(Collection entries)

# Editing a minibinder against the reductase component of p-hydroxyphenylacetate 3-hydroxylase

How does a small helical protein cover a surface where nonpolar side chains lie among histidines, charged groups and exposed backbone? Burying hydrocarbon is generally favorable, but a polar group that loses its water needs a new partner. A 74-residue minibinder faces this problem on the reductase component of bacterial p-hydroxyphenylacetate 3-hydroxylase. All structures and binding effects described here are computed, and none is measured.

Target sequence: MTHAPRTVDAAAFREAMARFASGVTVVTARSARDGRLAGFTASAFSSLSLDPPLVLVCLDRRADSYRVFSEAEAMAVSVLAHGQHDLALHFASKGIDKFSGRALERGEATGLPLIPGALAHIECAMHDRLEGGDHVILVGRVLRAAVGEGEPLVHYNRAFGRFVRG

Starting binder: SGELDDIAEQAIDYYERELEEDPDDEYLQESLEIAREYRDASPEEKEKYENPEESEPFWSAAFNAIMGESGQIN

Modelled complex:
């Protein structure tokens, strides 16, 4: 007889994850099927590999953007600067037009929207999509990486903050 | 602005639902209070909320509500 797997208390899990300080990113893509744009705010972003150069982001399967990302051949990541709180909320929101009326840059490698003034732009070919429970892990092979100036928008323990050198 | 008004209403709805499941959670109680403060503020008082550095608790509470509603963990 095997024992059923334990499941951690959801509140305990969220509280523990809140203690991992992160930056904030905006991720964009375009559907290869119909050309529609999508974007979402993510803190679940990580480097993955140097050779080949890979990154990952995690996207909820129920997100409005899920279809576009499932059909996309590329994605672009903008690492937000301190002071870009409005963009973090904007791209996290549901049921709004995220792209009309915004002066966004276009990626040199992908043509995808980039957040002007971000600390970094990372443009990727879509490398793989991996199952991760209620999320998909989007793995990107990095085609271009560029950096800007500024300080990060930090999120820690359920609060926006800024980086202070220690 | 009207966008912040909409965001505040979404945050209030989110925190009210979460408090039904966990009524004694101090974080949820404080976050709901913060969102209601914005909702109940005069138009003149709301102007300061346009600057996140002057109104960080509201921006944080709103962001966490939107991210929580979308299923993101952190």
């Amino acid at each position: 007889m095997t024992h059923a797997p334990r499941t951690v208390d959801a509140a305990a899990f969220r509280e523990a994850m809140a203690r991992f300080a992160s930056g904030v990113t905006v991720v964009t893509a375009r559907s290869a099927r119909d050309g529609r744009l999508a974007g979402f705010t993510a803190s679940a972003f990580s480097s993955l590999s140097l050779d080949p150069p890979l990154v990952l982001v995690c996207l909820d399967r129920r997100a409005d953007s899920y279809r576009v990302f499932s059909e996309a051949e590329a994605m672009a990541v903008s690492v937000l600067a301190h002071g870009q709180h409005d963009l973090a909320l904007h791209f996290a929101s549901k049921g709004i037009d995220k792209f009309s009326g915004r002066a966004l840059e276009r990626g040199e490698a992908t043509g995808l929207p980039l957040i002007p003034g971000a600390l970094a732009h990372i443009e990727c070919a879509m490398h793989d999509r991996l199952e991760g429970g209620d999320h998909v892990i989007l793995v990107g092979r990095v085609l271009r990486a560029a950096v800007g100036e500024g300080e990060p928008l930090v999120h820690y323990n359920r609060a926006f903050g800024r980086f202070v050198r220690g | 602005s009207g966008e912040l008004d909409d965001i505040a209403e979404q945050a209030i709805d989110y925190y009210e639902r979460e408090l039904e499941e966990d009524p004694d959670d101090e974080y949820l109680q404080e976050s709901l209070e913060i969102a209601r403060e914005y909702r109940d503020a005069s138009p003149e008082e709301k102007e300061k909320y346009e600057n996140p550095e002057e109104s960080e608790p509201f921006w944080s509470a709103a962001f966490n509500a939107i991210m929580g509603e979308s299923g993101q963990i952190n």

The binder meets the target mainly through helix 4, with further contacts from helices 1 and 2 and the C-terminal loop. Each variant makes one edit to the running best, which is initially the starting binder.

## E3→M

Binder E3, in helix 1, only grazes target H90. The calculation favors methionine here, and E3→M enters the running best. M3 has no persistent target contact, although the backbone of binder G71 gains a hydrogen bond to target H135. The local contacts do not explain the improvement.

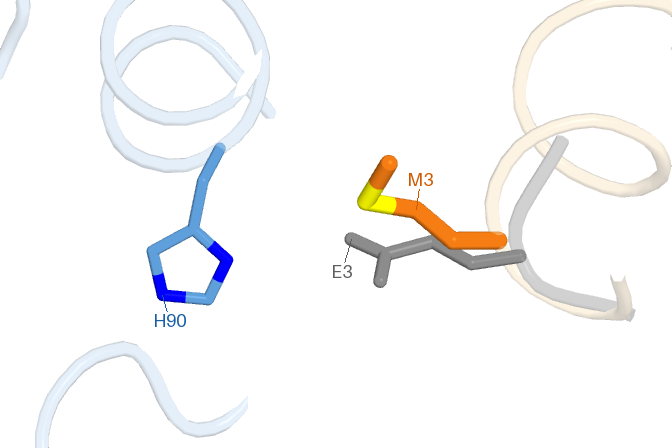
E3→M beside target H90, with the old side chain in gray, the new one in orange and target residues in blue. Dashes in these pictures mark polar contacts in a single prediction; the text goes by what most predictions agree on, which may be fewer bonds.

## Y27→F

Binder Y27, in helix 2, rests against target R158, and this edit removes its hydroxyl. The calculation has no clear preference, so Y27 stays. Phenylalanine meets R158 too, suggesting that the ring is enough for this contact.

(Exercise)
For every line above that includes the word "against", return the line.

(Solution to this problem)
# Editing a minibinder against the reductase component of p-hydroxyphenylacetate 3-hydroxylase
Binder Y27, in helix 2, rests against target R158, and this edit removes its hydroxyl. The calculation has no clear preference, so Y27 stays. Phenylalanine meets R158 too, suggesting that the ring is enough for this contact.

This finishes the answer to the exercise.